In early July, Israel’s Prime Minister, Yair Lapid and the Palestinian Authority President Mahmoud Abbas held a phone conversation, believed to be the first such contact between Israeli and Palestinian leaders for five years.

The two men discussed the continuation of cooperation and the need to ensure quiet and calm, according to Lapid’s office short statement. These two appear to have a relatively good relationship. As Lapid became Prime Minister, Abbas congratulated him while Lapid passed his best wishes to the Palestinian leader ahead of Eid al-Adha in this early month.

The Palestinian news agency, Wafa also reported the phone conversation, adding that President Abbas had expressed his wish that “peace and stability would prevail in the region as soon as possible“. Before Lapid, the late Prime Minister, right-winger Naftali Bennett chose not to speak at all with Abbas during his one-year incumbency. while long-time leader Benjamin Netanyahu oversaw a degradation of Israel’s relations with the Palestinian Authority, and it is reported he last spoke to the Palestinian leader in 2017.

On approaching Palestine, Israel recently changed their approach, Defense Minister Benny Gantz visited Abbas at his Ramallah office last week.

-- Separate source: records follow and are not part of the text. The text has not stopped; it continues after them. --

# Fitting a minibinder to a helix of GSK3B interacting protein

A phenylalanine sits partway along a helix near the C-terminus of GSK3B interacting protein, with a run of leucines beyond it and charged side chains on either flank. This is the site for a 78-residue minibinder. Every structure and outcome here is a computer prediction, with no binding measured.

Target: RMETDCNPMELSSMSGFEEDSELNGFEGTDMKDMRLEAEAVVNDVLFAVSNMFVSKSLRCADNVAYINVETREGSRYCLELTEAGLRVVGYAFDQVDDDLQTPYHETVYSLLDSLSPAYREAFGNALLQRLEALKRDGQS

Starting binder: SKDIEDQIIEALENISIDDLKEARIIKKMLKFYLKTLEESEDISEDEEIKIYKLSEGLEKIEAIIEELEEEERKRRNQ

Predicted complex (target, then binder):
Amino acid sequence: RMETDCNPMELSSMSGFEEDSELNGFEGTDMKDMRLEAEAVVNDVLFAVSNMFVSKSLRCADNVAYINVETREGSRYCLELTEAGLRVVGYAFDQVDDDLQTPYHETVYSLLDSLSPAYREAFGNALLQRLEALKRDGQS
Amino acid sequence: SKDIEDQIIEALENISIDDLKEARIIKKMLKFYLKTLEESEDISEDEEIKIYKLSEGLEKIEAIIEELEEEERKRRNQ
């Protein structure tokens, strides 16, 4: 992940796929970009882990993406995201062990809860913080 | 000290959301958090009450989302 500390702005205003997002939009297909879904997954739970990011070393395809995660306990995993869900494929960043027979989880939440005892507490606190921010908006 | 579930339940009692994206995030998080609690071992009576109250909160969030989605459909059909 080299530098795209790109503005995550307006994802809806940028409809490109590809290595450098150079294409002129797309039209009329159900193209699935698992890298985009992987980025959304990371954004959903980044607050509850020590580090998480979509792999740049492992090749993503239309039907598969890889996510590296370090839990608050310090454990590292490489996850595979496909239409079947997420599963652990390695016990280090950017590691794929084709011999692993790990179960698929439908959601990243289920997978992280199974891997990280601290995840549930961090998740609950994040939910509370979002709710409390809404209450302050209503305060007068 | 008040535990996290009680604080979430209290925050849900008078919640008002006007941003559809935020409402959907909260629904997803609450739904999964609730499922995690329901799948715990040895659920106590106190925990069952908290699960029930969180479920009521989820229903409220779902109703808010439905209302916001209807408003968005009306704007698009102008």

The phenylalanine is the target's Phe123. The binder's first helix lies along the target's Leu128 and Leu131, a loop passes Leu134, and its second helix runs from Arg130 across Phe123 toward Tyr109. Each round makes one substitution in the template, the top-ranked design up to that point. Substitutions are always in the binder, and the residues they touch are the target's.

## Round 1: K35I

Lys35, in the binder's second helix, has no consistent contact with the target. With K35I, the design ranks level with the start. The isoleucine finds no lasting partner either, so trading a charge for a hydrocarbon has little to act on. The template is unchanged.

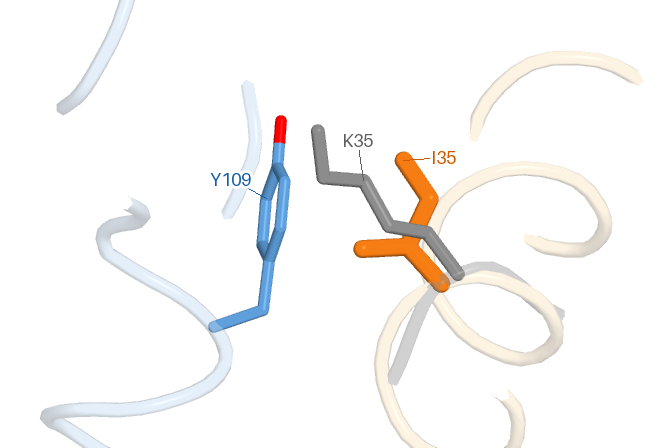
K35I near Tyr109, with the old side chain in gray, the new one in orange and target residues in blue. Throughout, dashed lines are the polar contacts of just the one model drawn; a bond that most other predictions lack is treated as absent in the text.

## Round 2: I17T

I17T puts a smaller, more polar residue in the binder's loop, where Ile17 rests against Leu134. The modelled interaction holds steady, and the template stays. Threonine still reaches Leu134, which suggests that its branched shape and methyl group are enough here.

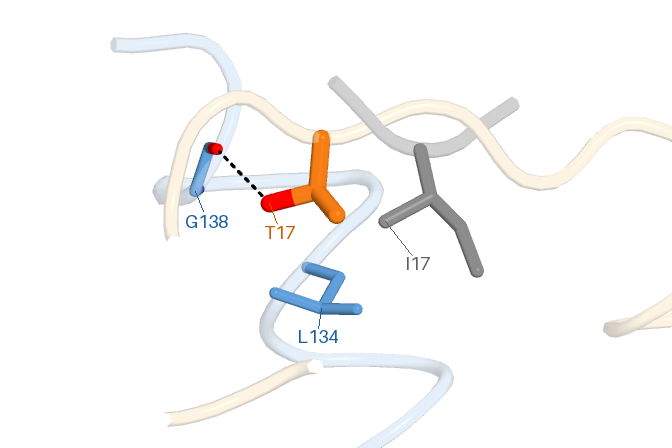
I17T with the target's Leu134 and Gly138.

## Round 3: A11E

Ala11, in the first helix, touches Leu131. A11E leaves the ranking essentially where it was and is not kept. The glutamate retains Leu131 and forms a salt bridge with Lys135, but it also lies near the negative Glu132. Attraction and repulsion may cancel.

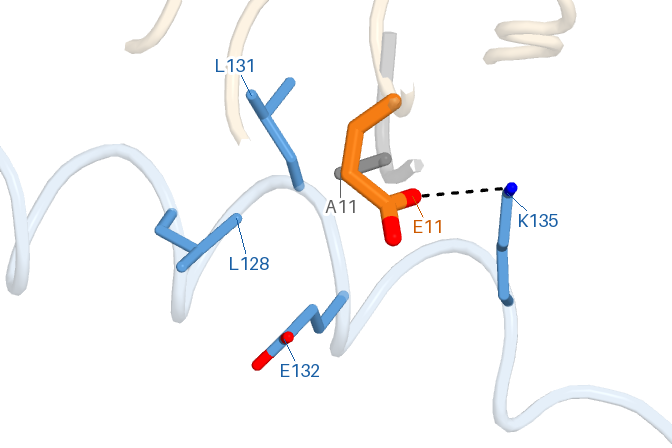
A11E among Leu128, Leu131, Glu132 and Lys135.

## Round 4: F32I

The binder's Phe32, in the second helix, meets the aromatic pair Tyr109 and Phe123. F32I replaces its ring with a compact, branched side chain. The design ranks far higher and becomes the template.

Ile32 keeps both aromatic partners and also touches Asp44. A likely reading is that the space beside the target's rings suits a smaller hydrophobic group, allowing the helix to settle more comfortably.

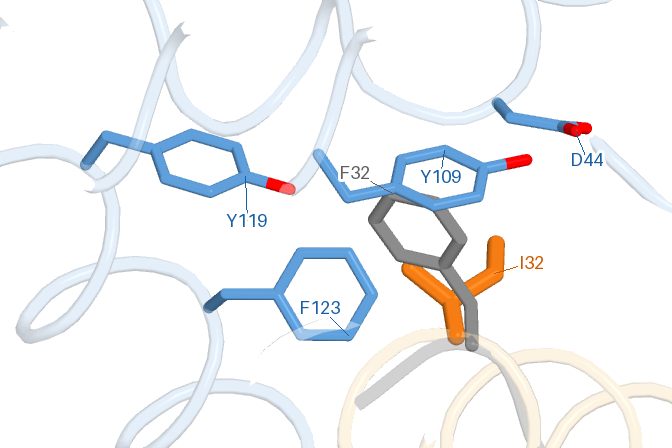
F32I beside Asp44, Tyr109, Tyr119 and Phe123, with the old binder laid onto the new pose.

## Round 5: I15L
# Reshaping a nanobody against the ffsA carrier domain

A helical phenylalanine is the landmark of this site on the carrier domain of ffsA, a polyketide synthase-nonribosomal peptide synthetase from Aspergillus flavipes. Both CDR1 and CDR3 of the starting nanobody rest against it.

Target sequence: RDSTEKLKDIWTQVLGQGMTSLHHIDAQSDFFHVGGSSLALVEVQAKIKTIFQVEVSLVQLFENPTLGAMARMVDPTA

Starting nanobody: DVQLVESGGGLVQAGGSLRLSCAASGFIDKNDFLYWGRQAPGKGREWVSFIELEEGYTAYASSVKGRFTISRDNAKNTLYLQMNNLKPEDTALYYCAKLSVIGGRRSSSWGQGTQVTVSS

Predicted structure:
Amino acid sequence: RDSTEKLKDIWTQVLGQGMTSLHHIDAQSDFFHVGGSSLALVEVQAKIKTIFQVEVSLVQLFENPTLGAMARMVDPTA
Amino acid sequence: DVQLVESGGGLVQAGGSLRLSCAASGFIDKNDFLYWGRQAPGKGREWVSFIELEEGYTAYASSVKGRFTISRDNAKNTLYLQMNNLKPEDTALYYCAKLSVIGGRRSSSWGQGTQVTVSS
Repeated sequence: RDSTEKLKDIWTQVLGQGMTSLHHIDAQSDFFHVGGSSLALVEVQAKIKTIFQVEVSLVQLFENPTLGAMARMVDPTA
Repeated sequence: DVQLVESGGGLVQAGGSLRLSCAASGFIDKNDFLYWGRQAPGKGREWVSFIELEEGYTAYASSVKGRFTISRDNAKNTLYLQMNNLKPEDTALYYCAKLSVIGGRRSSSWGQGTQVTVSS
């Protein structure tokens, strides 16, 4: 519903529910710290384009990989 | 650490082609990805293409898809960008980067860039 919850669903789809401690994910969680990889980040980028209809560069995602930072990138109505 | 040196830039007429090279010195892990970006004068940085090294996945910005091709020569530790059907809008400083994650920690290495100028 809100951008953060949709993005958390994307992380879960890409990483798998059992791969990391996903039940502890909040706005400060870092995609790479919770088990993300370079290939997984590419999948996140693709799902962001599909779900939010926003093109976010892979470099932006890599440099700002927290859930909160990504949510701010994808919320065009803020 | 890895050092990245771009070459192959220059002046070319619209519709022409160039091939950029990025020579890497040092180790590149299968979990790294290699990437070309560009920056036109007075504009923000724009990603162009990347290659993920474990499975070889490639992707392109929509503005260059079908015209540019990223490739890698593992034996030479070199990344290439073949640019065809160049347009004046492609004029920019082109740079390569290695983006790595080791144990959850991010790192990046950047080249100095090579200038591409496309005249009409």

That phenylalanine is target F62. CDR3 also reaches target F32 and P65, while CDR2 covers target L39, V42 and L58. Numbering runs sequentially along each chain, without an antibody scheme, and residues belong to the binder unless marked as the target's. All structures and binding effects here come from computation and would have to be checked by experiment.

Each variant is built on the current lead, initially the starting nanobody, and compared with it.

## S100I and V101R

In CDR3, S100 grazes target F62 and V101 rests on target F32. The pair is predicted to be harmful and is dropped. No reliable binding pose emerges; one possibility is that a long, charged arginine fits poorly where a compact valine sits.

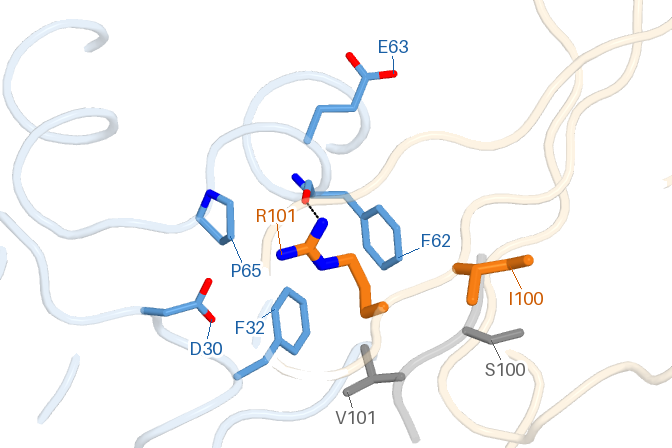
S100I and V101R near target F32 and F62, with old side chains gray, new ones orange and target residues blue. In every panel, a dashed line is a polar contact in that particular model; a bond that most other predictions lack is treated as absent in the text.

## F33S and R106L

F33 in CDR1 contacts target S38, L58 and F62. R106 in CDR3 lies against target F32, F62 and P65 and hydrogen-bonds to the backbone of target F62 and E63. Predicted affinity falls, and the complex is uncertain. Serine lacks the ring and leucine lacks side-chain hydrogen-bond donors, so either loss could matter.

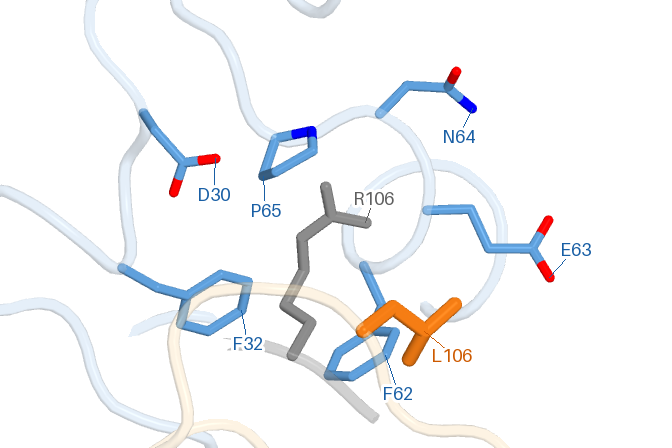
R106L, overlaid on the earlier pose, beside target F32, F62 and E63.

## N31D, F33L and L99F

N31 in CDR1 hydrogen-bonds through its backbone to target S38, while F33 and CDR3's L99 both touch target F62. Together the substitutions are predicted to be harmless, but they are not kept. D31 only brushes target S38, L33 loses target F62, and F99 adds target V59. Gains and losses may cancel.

During the meeting, the Palestinian leader “stressed the importance of creating a political horizon [and] commitment to the signed agreements,” Wafa reported according to CNN.

In another event, A statement from Gantz’s office said the meeting had discussed “security and civilian coordination ahead of the visit of US President Biden to Israel“. The US President, Joe Biden just recently visited West Bank to meet with Abbas, making this travel plan his first visit since 2017. The White House hopes the meeting will help draw a line under the significant breakdown in US-Palestinian relations seen under the Trump administration. Biden’s voyage to Palestine planned to announce $100 million in aid to Palestinian hospitals in East Jerusalem during his visit to the Middle East, five Israeli officials tell Axios.

According to France 24, Palestinians had hoped the US president would finally make good on a promise to re-open a consulate for Palestinians in Jerusalem. Reopening the mission could serve as a “shot in the arm” for the peace process, said another Palestinian official speaking anonymously. But the US leader offered no substantive plan to redress Israel’s occupation, even side-stepping Jewish settlement expansion in the West Bank, an issue highlighted by former president Barack Obama’s administration, in which Biden served as vice president.